According to him, the teacher is expected to continue with the child from where the parents stopped at home. “What the school should do is to build on what the home has done,” he said.

Painting a scenario of how a day student wakes up in the morning, dresses and go to school at 8 am to return home at 4pm and proceed for lesson from 4 to 6pm without time for sporting activities, he maintained that it’s the business of the school to ensure that what the curriculum provided is not just reading and writing, but sport should be inclusive.
“Education should not be English, Maths, Physics, Chemistry and Biology alone; education also has to do with values, talents and sports. The home cannot do it all. Most times, it’s what the school is able to do in the life of the child that sustains him.

“You cannot blame the parents who want the child to make A1 parallel; it’s the school that should bring the balance. The student can finish with A1 or first class and be unable to fit into anywhere in the society. With his first class degree, yet, he doesn’t have good relationship with others, lacks empathy and has no good contribution to the society.
“A child may have a first class degree and not be able to relate with people, because the child has no knowledge of what is happening around him”, he added.

Obah, who noted that sport was key to learning, disclosed that with the march past by participants, teachers present were able to have a little understanding of what the Chinese culture was all about, and what the Yoruba, Edo and Hausa do in marriage.

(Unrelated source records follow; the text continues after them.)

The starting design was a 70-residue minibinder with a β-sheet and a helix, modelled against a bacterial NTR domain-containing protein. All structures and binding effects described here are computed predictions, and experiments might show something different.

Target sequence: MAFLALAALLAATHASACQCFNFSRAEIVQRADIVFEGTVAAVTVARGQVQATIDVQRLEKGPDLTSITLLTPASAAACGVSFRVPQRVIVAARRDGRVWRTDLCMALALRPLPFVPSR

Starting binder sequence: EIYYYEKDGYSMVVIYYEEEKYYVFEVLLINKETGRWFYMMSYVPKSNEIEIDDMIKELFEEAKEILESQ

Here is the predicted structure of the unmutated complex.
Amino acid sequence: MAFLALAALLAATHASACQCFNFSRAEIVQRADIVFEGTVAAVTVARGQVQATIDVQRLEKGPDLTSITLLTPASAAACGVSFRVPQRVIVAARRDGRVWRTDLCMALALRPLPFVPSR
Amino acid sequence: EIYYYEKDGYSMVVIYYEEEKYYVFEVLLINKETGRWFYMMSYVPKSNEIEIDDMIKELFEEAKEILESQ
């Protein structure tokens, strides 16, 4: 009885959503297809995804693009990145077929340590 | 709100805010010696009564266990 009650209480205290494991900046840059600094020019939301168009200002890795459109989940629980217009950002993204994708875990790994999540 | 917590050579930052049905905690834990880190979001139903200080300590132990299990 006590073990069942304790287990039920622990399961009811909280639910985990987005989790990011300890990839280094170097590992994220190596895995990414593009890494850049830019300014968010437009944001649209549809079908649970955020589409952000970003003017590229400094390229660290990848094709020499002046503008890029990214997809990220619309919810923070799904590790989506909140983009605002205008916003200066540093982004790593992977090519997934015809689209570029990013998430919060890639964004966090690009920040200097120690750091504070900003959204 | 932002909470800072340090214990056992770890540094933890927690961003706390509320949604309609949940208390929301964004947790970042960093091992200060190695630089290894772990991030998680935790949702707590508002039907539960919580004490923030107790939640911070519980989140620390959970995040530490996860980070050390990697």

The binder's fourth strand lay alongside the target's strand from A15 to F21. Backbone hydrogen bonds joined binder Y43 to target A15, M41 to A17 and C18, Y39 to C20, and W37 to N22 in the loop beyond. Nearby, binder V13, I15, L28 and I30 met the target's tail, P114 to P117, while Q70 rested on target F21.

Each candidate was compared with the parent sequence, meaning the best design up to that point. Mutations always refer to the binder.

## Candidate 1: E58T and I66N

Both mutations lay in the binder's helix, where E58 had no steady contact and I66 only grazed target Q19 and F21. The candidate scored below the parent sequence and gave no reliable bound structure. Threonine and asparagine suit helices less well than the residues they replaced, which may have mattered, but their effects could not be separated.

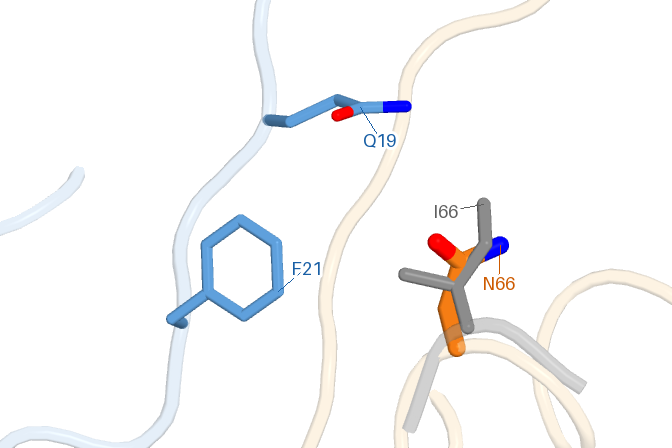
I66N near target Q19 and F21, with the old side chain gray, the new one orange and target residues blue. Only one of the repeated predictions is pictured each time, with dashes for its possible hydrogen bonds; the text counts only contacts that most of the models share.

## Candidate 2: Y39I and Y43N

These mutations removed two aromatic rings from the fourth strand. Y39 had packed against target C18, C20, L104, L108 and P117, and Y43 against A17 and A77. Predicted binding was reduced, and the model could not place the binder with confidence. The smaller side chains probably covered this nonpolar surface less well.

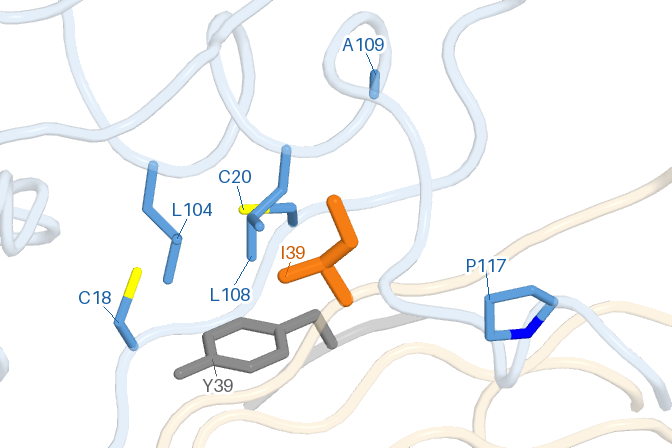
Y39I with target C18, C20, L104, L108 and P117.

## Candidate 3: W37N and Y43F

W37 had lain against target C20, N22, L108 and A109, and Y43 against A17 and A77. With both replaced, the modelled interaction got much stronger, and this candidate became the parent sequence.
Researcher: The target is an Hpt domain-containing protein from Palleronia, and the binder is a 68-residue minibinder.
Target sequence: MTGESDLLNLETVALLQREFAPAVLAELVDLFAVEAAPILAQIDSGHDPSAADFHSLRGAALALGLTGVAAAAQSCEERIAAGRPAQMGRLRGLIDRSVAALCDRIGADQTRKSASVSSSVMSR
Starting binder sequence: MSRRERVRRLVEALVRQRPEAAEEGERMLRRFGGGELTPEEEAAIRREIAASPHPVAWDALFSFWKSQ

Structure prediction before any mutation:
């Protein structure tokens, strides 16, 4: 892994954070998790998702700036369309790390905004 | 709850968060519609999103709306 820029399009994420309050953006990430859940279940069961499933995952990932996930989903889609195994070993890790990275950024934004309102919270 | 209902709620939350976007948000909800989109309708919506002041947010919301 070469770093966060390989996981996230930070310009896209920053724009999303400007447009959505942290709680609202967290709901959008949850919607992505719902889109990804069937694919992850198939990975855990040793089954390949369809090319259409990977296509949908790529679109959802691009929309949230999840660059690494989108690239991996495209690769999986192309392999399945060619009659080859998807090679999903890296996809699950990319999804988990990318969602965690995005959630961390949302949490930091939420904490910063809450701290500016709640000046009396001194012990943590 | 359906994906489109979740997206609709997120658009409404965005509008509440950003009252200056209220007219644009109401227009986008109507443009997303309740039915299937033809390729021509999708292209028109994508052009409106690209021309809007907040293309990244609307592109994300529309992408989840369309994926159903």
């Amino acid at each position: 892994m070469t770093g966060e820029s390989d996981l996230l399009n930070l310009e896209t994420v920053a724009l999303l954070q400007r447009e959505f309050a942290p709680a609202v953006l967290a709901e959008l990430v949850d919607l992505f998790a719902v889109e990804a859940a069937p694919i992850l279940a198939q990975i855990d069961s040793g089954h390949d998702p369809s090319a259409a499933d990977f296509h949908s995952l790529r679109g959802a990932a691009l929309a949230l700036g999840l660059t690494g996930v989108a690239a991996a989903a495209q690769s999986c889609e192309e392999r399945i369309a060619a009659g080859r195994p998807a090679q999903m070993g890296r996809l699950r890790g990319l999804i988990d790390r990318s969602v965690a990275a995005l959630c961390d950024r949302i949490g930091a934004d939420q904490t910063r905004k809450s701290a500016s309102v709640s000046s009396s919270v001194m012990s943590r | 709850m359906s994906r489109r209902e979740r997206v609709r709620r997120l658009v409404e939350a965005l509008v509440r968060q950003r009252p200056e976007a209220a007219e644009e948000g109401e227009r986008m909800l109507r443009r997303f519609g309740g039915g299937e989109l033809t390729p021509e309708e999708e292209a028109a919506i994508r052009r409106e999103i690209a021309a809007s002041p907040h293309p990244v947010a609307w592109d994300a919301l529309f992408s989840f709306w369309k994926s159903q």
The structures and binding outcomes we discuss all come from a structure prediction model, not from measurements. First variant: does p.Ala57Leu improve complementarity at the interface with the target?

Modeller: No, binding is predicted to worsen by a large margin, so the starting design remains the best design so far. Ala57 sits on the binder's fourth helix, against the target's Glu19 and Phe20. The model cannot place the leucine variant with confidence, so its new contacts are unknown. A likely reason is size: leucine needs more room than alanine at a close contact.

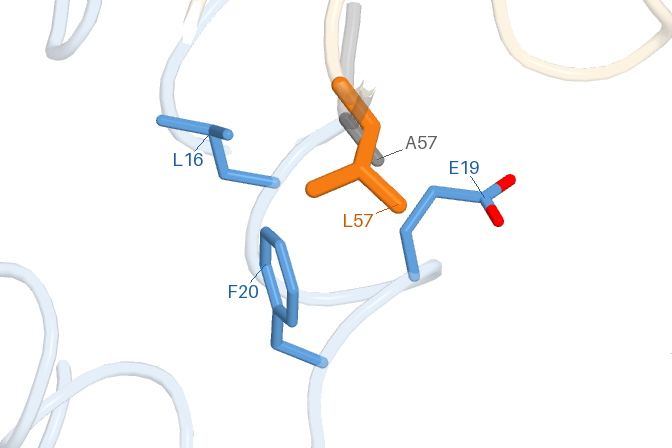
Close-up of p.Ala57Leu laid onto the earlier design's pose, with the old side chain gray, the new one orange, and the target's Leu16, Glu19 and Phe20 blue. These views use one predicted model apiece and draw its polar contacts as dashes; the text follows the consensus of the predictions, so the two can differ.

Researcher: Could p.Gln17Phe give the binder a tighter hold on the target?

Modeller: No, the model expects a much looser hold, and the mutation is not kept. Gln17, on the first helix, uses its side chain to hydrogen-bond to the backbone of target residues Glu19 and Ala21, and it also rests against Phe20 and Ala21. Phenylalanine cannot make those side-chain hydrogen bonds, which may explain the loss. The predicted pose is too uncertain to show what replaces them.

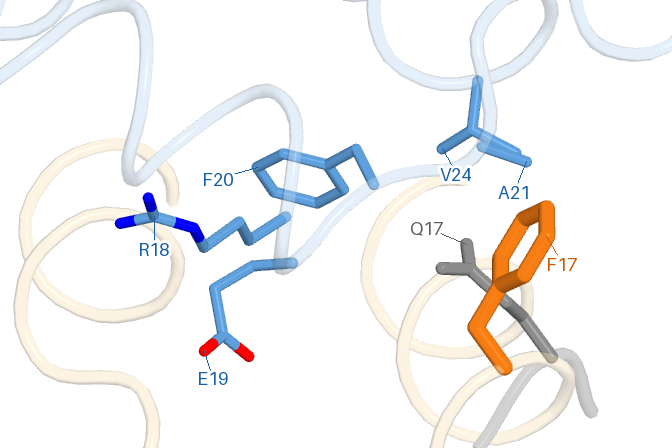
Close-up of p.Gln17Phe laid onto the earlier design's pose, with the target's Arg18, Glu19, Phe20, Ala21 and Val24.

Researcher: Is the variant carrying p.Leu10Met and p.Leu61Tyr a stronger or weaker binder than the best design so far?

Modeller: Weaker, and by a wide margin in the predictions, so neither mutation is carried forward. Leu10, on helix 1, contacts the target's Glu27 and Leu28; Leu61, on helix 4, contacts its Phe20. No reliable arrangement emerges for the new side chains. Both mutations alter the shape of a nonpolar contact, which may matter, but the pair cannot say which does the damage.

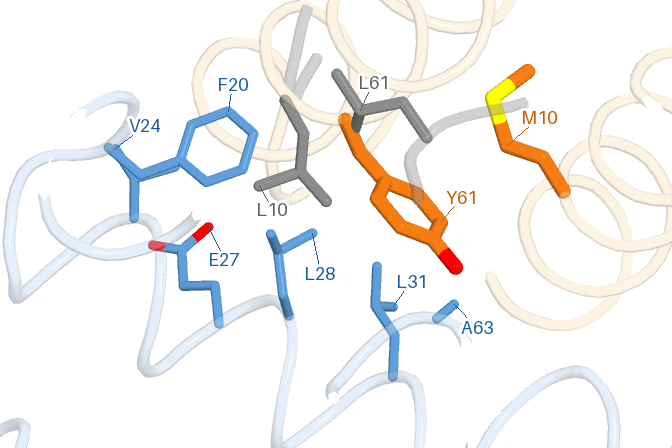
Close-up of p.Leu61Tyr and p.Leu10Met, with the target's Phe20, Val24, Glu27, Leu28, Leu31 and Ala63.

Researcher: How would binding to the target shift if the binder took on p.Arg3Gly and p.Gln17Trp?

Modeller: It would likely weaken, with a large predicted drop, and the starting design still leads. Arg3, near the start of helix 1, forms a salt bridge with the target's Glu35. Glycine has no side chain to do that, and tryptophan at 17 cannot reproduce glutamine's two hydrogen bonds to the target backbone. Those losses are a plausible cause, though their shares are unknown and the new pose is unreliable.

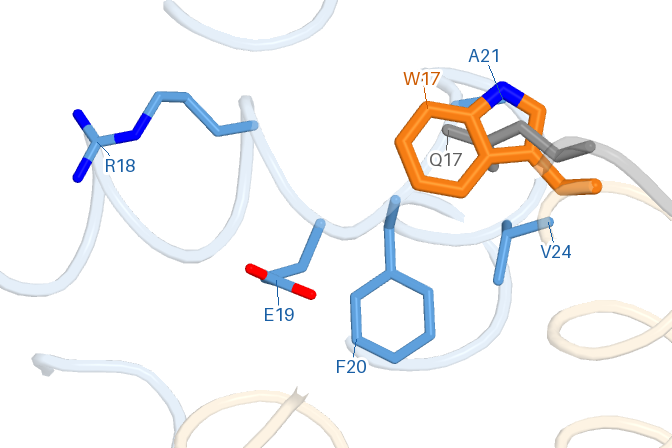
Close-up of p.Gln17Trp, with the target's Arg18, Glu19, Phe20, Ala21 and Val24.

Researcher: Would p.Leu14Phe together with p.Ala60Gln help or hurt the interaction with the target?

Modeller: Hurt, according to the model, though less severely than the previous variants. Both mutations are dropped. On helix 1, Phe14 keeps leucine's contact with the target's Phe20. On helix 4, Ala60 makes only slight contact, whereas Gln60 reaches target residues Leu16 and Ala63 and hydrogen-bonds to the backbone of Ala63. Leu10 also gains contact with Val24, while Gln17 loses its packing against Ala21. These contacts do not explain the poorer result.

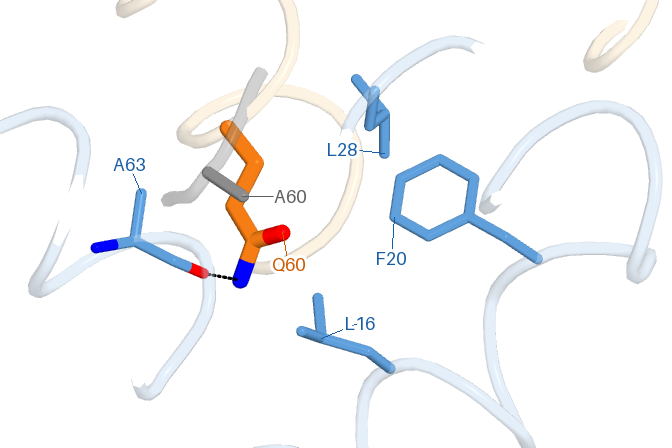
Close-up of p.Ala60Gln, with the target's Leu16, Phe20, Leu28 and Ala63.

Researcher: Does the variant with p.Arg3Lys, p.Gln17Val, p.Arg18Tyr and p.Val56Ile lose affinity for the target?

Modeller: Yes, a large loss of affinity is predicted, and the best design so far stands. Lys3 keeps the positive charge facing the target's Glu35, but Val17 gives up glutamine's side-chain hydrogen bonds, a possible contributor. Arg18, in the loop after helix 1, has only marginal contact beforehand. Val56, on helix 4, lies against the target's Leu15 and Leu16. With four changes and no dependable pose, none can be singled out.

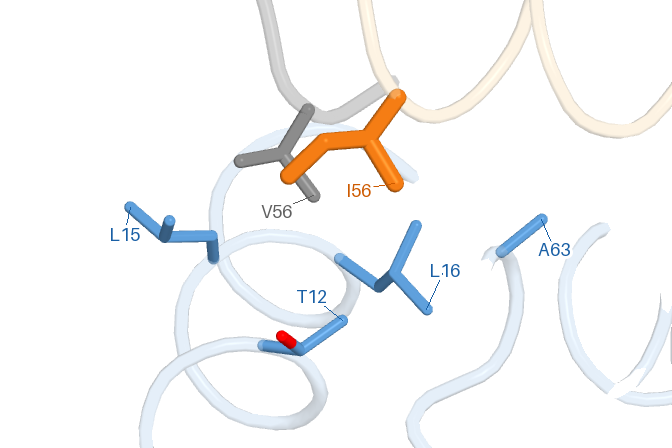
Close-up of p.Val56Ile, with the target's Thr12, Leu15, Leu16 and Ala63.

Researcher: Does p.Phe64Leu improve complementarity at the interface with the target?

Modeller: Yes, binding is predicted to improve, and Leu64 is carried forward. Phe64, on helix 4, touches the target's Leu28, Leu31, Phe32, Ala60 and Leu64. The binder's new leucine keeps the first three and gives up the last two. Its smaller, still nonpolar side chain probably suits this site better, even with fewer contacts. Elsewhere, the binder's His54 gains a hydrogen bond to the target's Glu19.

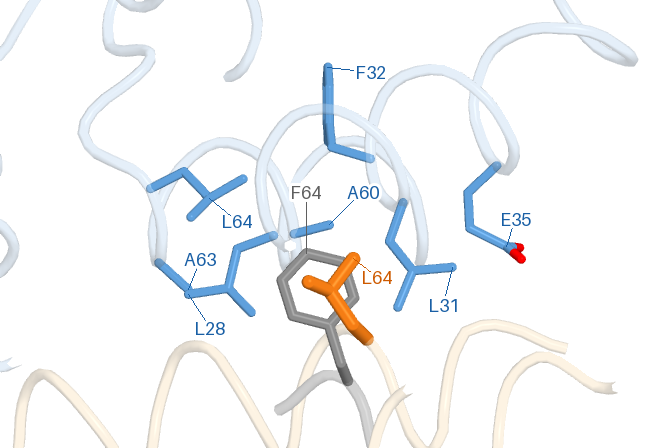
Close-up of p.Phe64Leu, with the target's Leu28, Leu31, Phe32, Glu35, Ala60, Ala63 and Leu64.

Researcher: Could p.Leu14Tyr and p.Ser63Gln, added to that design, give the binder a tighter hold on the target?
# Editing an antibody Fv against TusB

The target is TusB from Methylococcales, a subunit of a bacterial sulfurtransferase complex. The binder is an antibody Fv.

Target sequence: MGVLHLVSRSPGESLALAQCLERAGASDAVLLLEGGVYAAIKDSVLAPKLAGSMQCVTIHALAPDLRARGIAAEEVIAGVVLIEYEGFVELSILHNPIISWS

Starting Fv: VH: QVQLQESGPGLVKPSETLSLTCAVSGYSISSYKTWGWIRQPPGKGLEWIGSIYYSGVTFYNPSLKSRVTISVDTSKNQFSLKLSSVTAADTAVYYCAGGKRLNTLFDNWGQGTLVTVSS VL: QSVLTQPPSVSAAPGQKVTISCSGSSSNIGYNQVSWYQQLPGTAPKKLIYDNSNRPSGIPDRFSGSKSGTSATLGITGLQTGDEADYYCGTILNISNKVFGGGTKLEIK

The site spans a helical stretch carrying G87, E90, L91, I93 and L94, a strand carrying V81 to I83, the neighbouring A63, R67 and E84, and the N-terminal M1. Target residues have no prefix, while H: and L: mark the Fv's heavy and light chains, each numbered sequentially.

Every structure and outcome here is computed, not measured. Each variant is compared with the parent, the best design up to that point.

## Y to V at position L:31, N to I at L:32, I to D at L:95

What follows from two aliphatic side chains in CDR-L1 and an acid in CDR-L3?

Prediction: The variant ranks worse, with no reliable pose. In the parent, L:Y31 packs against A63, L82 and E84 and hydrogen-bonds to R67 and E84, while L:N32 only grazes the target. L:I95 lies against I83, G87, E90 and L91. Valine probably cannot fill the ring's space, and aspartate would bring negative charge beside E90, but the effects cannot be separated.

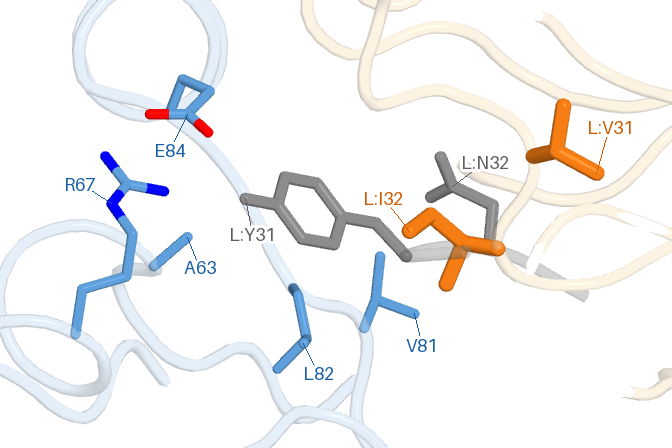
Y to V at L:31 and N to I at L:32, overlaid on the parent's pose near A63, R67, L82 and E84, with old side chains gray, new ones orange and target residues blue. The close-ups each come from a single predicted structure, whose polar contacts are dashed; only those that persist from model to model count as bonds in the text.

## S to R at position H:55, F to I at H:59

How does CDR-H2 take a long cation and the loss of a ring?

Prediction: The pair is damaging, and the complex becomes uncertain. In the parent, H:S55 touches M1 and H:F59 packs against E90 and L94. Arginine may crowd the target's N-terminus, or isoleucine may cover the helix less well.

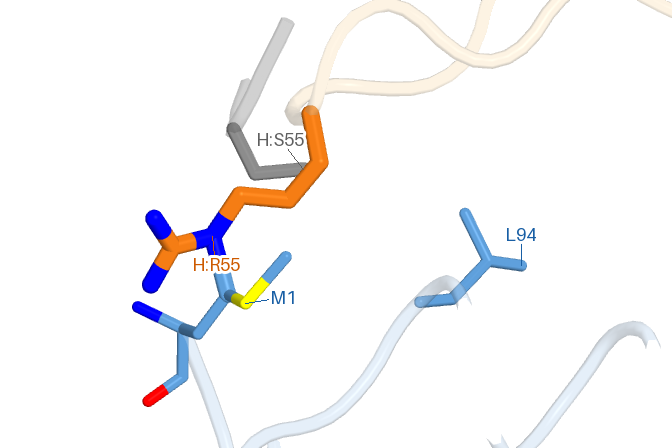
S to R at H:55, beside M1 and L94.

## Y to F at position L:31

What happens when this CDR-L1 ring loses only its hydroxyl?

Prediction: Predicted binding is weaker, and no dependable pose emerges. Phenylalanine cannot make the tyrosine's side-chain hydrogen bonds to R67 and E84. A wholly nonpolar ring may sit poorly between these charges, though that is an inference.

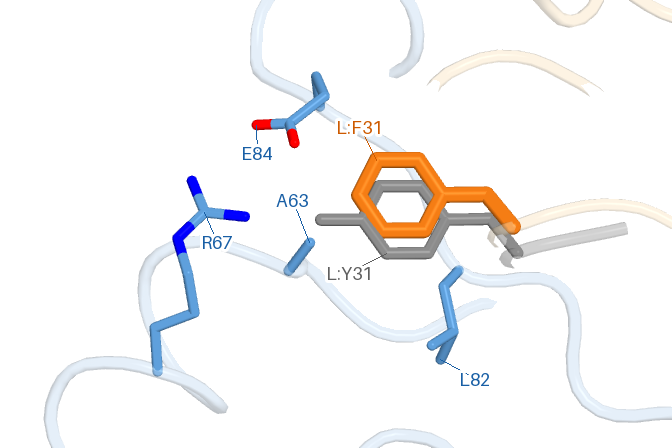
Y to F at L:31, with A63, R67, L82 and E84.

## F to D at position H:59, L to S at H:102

He said: “Our mid-term started today and parents are not rushing to leave because increasingly we are getting to the level where we are able to achieve this healthy competition among students. It is fun and also a sport day. I tell people that winning is not everything, we have fun and winning is a bonus.”

Meanwhile, at the inter house sports event where nine students from other schools in Lagos and Ogun competed, Crane House came first with 43 gold medals, 20 silver and 21 bronze medals.
This was just as King Fisher House, which emerged second, had 32 gold, 21 silver and 25 bronze medals. The third position went for Heron House with 24 gold, 33 silver, and 30 bronze medals.